(Stored entries)
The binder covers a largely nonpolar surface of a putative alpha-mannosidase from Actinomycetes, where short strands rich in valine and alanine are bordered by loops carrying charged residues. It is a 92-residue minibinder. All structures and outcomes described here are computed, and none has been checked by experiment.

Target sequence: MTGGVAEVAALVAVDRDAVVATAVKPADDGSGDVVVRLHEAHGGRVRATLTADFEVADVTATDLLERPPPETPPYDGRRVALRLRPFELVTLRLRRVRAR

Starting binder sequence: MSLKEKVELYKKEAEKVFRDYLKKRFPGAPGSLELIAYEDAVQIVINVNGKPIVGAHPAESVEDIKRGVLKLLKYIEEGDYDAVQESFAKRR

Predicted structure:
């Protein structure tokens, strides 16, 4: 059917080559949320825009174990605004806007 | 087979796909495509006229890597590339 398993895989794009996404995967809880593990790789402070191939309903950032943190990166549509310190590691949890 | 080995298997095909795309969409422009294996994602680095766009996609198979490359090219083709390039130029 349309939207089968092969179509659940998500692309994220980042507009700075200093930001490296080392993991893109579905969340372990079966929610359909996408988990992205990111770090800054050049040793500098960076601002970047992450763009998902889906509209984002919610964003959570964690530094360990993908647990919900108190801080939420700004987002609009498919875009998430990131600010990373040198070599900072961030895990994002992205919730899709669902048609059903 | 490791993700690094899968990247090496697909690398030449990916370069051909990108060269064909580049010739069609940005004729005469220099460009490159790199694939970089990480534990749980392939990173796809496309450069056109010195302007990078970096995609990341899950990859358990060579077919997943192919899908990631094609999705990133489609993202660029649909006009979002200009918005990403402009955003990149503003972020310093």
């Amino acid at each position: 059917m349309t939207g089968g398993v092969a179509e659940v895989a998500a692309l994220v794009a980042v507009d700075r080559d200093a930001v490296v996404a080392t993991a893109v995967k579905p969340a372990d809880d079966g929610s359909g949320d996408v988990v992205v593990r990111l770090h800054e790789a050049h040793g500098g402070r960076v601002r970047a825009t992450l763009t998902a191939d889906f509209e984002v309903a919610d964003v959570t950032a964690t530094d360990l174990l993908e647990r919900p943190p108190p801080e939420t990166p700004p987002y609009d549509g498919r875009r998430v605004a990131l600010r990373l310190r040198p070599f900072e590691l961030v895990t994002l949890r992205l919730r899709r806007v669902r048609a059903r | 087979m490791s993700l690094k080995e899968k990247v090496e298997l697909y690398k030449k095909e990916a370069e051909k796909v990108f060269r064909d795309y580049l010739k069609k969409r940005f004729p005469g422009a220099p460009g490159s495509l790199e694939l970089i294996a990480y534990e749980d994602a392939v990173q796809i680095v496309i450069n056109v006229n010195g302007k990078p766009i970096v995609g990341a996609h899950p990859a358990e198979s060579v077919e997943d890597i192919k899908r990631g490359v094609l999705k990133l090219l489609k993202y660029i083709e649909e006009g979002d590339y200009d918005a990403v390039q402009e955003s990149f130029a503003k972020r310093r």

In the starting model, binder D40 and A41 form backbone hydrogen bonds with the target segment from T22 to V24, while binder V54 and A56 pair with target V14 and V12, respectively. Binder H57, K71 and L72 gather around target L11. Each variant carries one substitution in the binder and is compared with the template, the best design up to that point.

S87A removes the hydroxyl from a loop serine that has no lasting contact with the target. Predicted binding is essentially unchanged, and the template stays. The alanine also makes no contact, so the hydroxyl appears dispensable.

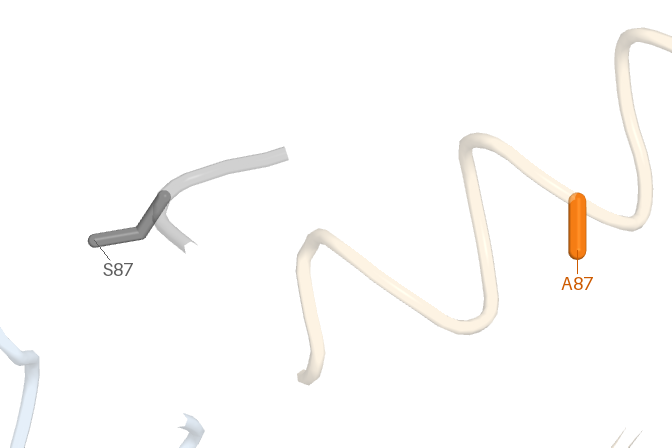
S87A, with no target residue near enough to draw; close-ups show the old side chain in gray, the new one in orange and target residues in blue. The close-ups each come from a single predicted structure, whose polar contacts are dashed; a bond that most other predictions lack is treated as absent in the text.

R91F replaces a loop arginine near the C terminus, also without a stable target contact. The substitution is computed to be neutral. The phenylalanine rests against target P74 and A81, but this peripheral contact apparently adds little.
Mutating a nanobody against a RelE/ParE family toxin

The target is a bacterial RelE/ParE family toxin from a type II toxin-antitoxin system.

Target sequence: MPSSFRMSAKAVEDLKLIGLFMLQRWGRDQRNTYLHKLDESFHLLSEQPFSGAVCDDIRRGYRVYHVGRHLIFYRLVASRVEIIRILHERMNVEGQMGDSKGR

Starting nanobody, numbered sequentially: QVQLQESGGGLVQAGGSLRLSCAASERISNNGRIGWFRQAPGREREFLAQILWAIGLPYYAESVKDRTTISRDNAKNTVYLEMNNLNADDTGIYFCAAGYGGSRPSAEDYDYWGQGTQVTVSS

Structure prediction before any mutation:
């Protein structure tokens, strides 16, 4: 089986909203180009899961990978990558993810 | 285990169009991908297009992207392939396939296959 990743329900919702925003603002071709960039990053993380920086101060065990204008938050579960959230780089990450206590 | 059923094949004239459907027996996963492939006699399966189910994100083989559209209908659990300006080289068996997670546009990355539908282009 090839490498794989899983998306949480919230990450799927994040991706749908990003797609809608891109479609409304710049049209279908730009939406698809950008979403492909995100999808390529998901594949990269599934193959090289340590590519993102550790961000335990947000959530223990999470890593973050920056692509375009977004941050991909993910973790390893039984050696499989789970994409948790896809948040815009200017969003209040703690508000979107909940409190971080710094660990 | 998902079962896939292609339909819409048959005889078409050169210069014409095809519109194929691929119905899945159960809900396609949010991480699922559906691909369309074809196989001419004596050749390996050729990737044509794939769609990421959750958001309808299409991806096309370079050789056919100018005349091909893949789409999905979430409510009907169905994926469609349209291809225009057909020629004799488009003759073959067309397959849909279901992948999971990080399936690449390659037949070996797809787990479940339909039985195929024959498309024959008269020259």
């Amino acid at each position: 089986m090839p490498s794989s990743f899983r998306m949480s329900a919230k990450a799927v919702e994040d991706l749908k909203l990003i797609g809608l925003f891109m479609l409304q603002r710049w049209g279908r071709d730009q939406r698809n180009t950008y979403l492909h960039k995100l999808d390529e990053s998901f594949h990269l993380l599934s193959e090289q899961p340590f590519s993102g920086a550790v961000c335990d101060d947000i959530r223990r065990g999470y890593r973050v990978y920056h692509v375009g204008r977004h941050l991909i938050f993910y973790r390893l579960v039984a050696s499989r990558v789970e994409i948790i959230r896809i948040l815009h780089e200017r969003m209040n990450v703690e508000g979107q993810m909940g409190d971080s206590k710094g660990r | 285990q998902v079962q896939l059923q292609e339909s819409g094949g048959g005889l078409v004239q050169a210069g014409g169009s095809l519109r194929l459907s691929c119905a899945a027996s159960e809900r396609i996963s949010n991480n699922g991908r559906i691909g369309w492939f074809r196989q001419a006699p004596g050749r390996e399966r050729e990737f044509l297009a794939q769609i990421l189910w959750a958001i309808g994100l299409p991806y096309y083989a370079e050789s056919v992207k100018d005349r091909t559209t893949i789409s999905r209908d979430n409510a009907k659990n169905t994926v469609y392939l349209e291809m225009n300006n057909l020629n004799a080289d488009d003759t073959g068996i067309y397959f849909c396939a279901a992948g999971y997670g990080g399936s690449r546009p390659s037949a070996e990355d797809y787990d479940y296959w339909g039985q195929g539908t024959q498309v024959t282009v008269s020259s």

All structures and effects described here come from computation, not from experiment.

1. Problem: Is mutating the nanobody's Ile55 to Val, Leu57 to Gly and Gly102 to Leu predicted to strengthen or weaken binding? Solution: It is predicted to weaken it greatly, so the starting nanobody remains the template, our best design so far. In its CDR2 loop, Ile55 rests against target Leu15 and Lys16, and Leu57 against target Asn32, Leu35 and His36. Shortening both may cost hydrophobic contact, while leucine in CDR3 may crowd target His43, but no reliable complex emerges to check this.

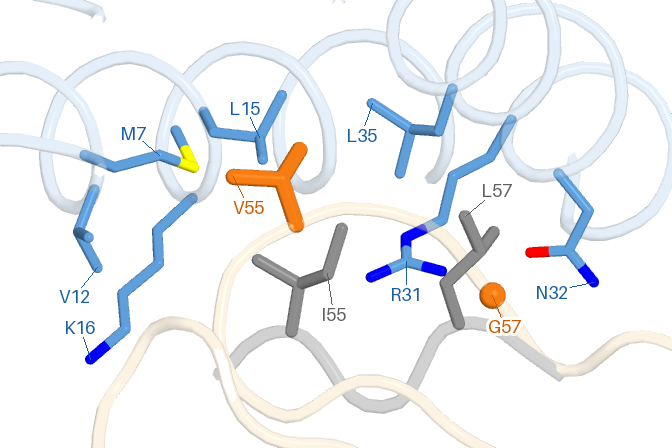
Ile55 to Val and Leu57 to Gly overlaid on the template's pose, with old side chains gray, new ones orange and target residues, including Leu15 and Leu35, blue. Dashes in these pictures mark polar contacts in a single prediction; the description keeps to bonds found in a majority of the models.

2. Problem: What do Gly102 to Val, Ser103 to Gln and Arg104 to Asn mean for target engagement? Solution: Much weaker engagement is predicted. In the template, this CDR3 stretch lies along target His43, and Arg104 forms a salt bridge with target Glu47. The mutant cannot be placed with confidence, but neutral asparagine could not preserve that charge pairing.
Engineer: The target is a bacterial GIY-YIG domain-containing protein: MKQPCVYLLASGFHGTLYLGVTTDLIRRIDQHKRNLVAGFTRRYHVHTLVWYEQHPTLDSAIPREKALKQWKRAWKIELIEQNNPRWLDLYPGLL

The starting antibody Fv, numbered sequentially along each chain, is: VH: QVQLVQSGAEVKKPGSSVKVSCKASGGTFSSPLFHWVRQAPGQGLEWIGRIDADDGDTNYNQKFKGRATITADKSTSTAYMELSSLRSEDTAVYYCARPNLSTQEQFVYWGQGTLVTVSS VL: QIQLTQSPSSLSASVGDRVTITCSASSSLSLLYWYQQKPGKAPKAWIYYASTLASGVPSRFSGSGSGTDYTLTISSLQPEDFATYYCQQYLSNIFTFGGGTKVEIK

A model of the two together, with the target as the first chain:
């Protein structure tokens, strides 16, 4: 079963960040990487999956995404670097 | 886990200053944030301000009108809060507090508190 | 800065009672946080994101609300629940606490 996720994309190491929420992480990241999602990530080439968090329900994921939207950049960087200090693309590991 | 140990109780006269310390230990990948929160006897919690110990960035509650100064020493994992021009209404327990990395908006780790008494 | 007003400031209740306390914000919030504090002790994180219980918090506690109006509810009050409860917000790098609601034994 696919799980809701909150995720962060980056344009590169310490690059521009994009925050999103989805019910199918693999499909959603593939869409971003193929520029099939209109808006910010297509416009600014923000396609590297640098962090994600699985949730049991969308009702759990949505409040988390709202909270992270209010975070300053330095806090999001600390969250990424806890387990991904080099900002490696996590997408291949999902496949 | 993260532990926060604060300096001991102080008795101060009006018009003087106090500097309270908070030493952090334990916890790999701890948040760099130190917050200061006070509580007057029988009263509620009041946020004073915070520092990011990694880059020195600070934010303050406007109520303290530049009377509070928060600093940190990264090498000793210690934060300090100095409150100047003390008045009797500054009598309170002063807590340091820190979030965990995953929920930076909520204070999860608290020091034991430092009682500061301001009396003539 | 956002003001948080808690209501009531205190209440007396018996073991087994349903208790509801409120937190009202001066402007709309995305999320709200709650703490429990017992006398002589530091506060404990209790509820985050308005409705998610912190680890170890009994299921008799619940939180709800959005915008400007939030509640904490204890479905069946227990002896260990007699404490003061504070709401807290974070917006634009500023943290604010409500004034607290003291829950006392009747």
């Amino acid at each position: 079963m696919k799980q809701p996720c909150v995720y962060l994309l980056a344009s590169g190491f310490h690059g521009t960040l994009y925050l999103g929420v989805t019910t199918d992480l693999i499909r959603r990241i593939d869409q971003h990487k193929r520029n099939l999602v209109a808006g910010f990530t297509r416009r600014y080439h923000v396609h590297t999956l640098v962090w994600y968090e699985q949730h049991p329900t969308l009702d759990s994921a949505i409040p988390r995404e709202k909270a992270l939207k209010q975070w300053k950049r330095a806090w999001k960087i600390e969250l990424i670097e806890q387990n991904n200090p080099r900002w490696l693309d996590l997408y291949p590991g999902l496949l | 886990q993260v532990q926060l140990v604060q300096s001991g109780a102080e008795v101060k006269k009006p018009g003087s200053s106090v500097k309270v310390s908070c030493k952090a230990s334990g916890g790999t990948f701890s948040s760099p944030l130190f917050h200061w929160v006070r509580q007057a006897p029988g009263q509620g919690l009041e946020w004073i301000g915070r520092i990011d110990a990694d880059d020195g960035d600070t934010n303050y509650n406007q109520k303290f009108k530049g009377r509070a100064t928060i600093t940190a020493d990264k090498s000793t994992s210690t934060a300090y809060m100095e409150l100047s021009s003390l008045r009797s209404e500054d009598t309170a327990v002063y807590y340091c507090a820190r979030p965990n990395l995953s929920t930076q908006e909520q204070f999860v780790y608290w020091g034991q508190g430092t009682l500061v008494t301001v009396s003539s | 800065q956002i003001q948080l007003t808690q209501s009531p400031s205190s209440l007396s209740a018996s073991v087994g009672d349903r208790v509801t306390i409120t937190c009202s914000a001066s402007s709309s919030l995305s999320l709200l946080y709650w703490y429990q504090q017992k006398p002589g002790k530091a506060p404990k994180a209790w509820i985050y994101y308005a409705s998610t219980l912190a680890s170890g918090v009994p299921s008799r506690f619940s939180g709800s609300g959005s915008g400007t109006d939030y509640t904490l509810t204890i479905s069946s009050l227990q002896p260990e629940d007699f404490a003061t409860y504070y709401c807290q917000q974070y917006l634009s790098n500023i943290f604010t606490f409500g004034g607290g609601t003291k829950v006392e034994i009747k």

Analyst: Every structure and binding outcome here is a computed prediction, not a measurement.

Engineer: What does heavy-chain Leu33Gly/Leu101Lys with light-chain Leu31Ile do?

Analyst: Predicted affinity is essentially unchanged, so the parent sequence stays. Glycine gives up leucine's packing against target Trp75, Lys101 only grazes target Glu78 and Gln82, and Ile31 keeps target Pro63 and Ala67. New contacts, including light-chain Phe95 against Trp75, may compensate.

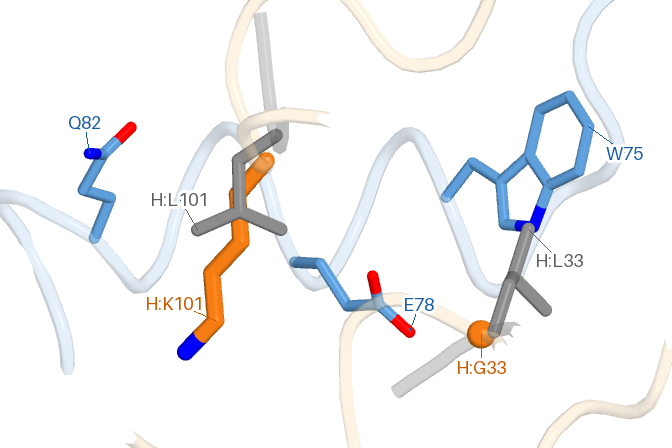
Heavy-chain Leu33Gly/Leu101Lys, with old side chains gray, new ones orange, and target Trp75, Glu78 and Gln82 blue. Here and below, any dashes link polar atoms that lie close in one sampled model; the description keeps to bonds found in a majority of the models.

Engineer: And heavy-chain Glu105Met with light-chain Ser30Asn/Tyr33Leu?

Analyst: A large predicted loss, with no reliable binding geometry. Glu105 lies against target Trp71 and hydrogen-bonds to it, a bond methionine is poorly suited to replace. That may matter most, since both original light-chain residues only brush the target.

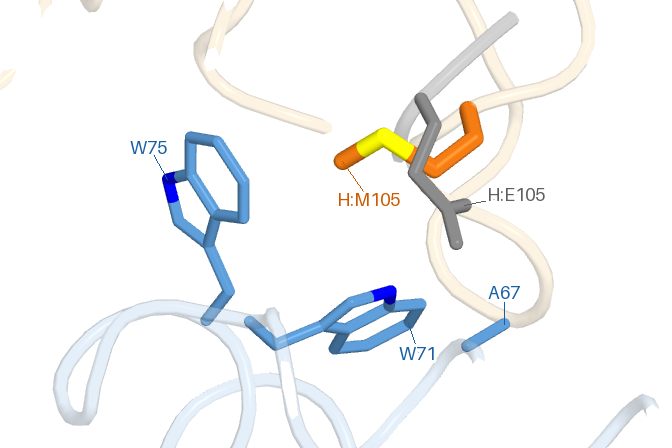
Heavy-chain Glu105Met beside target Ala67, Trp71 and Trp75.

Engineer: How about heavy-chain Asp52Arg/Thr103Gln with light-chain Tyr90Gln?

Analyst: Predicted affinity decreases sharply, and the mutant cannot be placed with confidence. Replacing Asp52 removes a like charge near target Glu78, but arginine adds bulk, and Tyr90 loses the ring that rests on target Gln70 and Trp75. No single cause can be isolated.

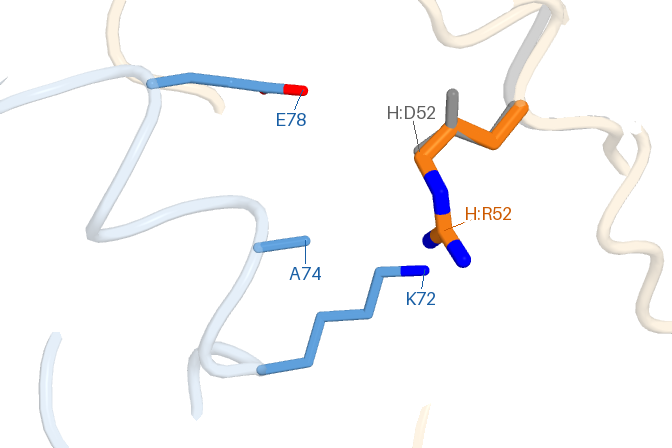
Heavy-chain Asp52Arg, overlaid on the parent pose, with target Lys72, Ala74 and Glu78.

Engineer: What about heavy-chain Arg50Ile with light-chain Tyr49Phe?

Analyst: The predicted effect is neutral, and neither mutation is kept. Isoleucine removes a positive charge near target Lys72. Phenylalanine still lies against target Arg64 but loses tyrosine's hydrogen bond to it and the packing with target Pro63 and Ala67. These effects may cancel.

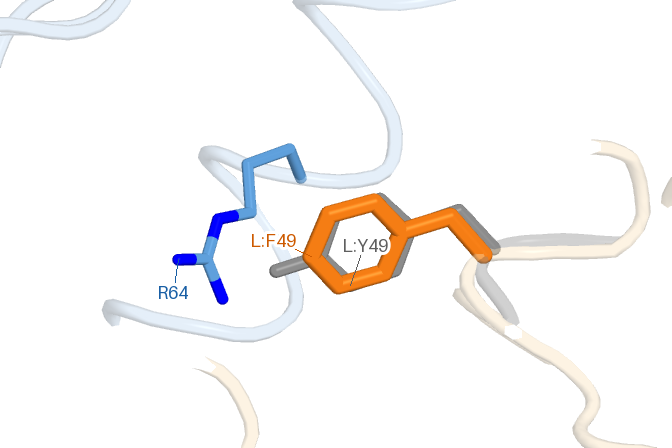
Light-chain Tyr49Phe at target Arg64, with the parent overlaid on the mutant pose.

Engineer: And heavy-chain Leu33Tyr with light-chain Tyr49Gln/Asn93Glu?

■ **WHAT YOU ARE ASKED TO DO**: Report how many lines above include "RelE". Nothing else.

■ **EXERCISE OUTPUT**: 2